_Problem description_.
Where the string "side" occurs in a line of the data below, that line should be copied.

_Data provided_.
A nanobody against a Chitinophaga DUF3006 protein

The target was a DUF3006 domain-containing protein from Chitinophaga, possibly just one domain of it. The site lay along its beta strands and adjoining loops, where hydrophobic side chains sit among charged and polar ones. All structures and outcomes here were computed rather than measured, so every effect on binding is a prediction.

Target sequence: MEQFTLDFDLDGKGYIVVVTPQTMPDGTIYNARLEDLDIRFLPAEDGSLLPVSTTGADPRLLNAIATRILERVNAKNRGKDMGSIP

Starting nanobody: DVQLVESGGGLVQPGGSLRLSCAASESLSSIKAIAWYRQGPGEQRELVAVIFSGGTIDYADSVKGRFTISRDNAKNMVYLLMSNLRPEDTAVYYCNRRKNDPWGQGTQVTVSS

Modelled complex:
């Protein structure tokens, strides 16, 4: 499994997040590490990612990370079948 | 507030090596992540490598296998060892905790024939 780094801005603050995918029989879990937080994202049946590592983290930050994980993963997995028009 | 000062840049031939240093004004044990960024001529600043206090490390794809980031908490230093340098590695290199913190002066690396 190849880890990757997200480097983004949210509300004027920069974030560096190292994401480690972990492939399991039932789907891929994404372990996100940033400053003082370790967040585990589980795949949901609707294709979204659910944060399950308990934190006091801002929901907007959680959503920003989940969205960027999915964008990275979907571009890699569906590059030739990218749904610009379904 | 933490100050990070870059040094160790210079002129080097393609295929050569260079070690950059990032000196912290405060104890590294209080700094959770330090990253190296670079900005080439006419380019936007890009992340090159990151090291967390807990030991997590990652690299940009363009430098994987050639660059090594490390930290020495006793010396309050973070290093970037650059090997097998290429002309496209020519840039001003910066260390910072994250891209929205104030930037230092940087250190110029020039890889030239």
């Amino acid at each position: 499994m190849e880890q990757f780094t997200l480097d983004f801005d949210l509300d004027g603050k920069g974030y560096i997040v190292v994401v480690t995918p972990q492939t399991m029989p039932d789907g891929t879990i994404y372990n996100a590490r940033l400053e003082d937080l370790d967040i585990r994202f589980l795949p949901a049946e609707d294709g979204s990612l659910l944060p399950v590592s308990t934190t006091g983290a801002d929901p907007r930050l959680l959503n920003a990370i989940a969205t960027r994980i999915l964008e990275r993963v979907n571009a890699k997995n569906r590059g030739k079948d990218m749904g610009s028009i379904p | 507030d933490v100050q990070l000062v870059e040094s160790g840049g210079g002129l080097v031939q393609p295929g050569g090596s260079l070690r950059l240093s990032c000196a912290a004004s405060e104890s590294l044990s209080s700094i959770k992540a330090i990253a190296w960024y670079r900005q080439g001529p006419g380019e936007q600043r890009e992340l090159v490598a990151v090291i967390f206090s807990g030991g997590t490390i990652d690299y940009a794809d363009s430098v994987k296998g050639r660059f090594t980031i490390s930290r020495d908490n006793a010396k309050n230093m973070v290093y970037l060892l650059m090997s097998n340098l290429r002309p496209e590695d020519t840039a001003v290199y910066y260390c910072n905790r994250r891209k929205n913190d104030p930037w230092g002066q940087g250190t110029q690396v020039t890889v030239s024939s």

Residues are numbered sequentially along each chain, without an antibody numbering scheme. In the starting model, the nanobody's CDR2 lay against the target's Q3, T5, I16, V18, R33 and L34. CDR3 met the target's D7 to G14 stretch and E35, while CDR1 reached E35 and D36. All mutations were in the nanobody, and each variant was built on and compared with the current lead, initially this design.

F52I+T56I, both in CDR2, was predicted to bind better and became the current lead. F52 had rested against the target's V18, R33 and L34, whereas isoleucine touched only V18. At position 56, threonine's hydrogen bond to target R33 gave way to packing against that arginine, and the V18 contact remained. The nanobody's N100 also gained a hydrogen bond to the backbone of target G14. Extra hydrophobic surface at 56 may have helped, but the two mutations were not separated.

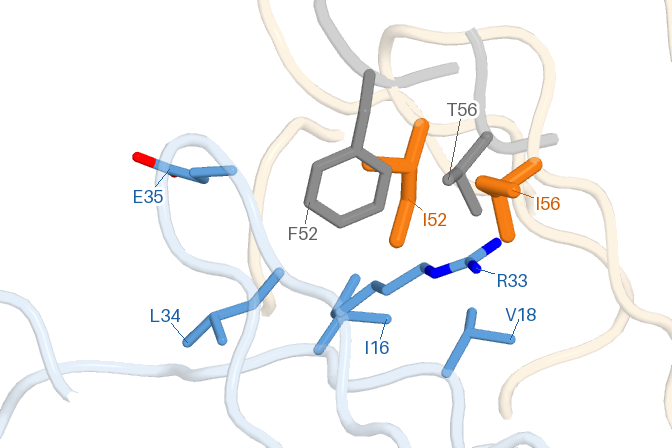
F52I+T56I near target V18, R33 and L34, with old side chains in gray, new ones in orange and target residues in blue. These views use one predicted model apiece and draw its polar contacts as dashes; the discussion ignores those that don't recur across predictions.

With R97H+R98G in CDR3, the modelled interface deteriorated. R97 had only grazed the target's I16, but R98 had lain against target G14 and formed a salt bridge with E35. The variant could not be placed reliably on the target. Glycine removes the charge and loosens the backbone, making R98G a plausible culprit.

_Solution to this exercise_.
The target was a DUF3006 domain-containing protein from Chitinophaga, possibly just one domain of it. The site lay along its beta strands and adjoining loops, where hydrophobic side chains sit among charged and polar ones. All structures and outcomes here were computed rather than measured, so every effect on binding is a prediction.
F52I+T56I near target V18, R33 and L34, with old side chains in gray, new ones in orange and target residues in blue. These views use one predicted model apiece and draw its polar contacts as dashes; the discussion ignores those that don't recur across predictions.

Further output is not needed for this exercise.